-- Opening Marker --

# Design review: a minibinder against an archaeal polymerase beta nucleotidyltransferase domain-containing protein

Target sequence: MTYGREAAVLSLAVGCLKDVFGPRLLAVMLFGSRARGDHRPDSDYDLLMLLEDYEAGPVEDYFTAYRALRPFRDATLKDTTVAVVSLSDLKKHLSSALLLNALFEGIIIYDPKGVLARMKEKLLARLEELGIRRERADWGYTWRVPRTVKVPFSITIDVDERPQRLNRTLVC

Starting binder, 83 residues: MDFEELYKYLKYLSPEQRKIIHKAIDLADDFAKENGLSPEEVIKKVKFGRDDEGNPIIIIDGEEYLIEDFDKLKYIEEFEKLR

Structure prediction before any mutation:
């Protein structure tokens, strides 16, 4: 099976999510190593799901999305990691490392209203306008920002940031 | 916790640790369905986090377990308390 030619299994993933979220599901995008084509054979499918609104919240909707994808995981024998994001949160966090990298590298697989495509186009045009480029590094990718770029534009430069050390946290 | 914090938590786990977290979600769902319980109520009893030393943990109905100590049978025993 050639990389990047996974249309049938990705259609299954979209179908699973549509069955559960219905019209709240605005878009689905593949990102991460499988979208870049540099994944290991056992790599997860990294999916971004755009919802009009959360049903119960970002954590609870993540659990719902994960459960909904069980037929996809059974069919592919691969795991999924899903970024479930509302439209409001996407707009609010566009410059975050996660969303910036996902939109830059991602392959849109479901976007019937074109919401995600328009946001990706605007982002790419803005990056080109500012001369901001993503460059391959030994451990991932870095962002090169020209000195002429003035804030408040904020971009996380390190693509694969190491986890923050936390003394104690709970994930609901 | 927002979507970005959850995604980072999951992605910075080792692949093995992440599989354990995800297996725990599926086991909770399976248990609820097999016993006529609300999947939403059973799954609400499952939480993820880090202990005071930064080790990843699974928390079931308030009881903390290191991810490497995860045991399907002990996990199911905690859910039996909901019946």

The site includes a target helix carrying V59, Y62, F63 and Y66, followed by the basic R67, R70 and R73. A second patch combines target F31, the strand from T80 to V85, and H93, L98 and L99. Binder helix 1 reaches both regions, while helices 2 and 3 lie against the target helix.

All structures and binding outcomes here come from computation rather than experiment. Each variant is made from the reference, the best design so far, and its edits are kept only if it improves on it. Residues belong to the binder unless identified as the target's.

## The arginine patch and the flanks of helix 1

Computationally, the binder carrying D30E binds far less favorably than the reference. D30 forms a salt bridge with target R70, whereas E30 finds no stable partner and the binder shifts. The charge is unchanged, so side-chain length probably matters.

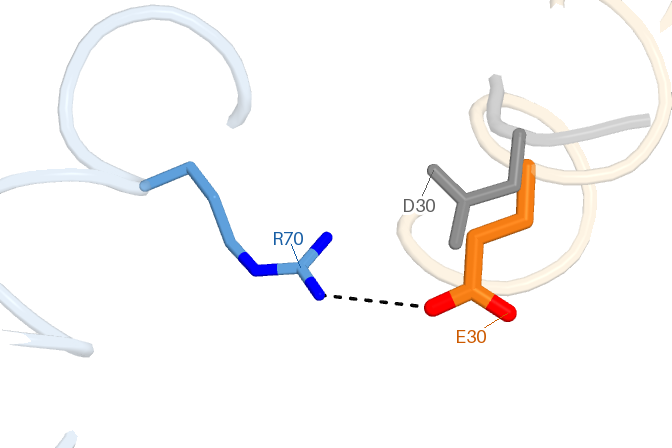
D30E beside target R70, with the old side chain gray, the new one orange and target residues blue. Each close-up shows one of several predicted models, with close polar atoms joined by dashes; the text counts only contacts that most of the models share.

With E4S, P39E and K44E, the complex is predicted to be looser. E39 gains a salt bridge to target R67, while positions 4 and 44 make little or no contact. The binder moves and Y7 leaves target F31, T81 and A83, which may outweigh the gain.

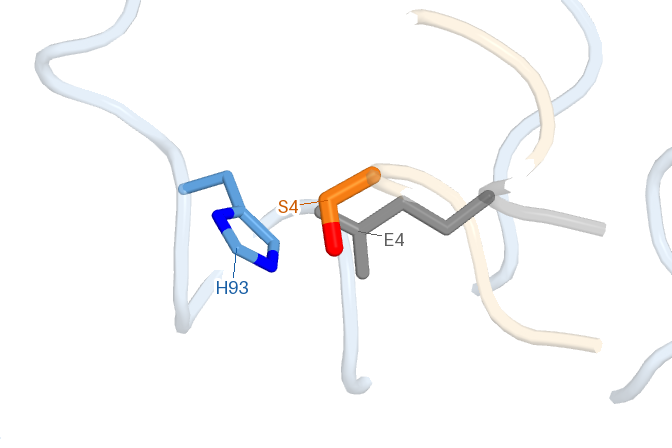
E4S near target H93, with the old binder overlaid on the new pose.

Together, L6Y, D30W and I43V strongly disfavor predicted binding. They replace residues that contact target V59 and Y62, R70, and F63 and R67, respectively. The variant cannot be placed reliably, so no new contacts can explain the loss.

-- Closing Marker --

Brief - Only the lines above starting with the line with "With E4S, P39E" and going on through the line with "E4S near target" belong in the answer; repeat them exactly, minus any picture.

Response box -
With E4S, P39E and K44E, the complex is predicted to be looser. E39 gains a salt bridge to target R67, while positions 4 and 44 make little or no contact. The binder moves and Y7 leaves target F31, T81 and A83, which may outweigh the gain.

E4S near target H93, with the old binder overlaid on the new pose.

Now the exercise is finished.